As a child, I came to understand that my parents would constantly be at each other's throats. My mother was beautiful and fiery, like a caged animal pacing until it struck. My father gathered his suspicions like a bag of shrapnel until they would explode, striking anything in his path. He was often mistaken for her father, which only fueled his insecurity. He dropped me off at elementary school one morning, and before saying goodbye, he paused to ask me, "Do you think I'm handsome?"
Despite their constant fighting, distrust, and acrimony, they stayed together 50 years, until one morning, my father died in his bed at home after many years of illness. My mother had spent the previous 18 years caring for him after a debilitating stroke. She was the epitome of devotion and martyrdom.
These are the lessons I took away from my parents' arranged marriage:
It's better to pick your own spouse. When they were married, choosing who you married was unheard of. I remember a cousin in Greece "marrying for love" in the 1980s and it was high scandal in the family. I was always determined to pick my own partner, and vowed I would never marry a Greek man. When I came out as a lesbian, I realized that I would shatter all cultural expectations, and while I suffered some guilt, I knew that my happiness was at stake.
You can stay with someone for your whole life, even if you are completely mismatched. This was certainly the case with my parents, and for many years I carried this as a badge of honor. I took their commitment as proof of loyalty and stability. I was proud of my parents for never divorcing, even though they both suffered together for 50 long years.
Children do not benefit from unhappy parents. Despite being grateful that my parents never divorced, the truth is that my sister and I lived in a battle zone. We never witnessed a healthy, loving partner relationship. Neither of us had that model to refer to when picking our own partners. Our partnership model was one of strife, control, and distrust. It has taken me many years to learn how to be comfortable enough in my own skin to love someone enough to let them be comfortable in theirs.
It is okay to call it quits. I walked away from my childhood believing that staying together no matter what was the ultimate goal, a source of pride, and proof of honor. I still think there is honor in working extremely hard to stay together. But only if staying together supports you to feel whole as an individual.

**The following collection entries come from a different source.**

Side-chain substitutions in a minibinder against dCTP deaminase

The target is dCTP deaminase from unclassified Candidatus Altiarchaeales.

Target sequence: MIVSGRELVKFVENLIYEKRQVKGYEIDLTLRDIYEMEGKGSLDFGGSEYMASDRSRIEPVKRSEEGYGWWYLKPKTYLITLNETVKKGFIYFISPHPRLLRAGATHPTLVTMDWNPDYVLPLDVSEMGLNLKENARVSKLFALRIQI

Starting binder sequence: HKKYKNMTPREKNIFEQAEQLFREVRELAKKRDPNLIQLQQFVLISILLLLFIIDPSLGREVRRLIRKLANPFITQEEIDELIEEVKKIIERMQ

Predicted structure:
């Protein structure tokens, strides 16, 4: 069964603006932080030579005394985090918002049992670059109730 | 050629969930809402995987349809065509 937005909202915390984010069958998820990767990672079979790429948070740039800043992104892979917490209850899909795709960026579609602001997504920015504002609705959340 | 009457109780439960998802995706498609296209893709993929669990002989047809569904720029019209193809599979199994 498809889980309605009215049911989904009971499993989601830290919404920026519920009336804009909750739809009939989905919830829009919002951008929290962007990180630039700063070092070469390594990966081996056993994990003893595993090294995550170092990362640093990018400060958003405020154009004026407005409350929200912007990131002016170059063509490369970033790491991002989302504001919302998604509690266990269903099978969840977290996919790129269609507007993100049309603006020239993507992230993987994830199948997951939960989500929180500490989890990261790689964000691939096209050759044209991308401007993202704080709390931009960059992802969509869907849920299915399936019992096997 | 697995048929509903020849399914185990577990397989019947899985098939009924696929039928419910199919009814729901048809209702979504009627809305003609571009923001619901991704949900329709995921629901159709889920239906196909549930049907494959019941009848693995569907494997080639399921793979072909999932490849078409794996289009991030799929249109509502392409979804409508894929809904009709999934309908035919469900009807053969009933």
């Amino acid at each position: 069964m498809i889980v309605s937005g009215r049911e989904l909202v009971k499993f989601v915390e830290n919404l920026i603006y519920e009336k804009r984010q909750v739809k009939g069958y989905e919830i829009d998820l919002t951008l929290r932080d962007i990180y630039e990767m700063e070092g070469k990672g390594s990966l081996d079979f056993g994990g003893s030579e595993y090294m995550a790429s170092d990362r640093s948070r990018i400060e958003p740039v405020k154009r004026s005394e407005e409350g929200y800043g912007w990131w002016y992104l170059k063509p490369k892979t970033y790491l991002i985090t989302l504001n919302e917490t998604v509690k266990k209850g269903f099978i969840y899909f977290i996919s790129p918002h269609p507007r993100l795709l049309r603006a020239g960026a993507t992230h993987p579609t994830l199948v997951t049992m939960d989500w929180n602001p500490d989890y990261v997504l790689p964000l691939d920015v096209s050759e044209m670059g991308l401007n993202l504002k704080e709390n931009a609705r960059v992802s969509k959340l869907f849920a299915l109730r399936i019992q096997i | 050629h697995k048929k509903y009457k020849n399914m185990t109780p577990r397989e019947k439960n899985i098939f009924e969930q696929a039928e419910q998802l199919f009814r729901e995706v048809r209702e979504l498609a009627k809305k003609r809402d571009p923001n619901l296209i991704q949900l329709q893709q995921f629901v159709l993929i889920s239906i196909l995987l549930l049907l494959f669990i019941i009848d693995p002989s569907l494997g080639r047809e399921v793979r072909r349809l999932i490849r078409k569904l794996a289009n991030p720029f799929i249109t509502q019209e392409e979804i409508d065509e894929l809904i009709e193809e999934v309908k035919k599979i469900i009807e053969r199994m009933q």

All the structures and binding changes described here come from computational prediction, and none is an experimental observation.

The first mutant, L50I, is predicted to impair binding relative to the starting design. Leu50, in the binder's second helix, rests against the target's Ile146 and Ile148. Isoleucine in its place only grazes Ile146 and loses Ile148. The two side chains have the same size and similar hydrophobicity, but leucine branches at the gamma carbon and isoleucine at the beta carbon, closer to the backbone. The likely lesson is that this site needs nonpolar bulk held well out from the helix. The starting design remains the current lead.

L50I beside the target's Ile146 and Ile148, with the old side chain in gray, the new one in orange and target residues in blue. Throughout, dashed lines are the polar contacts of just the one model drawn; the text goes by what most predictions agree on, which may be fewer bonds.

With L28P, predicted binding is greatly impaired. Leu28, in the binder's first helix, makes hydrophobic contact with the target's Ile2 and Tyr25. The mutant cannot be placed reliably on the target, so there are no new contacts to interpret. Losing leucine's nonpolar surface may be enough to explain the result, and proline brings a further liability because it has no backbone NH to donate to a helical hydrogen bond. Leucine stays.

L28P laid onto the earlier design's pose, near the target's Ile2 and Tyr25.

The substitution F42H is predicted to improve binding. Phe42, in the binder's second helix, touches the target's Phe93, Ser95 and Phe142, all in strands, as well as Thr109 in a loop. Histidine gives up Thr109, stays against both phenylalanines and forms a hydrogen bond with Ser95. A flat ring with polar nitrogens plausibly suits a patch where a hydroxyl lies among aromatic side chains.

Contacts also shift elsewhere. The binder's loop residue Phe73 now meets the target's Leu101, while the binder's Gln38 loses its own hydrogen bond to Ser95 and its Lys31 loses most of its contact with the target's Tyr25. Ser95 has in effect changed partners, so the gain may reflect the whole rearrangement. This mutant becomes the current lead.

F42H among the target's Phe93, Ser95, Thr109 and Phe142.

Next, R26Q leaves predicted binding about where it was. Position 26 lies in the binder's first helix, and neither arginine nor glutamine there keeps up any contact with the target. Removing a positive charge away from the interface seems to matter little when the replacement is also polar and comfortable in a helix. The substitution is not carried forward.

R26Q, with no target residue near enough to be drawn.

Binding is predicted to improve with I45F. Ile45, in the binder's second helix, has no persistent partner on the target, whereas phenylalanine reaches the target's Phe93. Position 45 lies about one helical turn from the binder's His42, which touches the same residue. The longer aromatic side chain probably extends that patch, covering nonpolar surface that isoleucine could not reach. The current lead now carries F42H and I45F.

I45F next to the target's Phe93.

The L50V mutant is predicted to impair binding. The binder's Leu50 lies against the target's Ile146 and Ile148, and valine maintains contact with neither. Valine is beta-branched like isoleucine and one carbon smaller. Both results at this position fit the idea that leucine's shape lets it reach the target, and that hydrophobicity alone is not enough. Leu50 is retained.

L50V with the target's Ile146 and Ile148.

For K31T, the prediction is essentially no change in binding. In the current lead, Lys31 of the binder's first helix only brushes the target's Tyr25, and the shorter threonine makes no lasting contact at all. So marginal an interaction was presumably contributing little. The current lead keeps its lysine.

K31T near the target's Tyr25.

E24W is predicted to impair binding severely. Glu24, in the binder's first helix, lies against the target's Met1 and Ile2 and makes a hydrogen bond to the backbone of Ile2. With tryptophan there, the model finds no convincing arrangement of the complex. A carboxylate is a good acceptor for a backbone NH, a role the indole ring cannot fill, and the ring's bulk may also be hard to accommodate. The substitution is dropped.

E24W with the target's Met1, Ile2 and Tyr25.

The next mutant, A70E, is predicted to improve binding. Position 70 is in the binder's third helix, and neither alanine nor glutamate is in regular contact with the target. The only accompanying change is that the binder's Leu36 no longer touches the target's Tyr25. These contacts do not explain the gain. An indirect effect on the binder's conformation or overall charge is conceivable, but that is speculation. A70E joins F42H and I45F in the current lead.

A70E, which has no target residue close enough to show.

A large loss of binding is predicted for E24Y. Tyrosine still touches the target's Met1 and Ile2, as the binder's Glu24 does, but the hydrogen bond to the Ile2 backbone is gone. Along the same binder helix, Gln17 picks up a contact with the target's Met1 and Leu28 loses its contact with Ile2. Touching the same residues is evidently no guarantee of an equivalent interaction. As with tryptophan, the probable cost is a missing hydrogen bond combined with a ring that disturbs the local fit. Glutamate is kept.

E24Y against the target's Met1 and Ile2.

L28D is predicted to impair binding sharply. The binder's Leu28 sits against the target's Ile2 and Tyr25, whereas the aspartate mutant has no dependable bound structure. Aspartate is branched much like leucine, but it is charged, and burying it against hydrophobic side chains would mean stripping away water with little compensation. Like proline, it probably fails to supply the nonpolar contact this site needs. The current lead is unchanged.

If, by being with someone, your soul and purpose are enhanced. Otherwise, it is much too easy to fall into stagnation, a forgetting of oneself for the sake of the staying together.
Children survive divorce. As a child, I often thought that the fighting would only stop if a family member died. I felt death would bring my family to their senses and help them to see what was important in life. Imaging death should not be a child's coping strategy. I see now that divorce can be a healthy option. No one has to die! If parents are able to cushion and support their children, and manage to co-parent separately but cooperatively, children can thrive where they once withered.
Even though I have chosen my own partners, and luckily escaped the arranged marriages proposed in my youth, I still carry these lessons in my pocket. Always be true to yourself, and have the courage to ask, Is this marriage still working for me? If it is, great! If it isn't, it is okay to begin anew. Don't stay only because you once arranged it for yourself. Stay because you want to be there today. And remember, the world is a huge wonderful place full of unexpected surprises and people you have never met.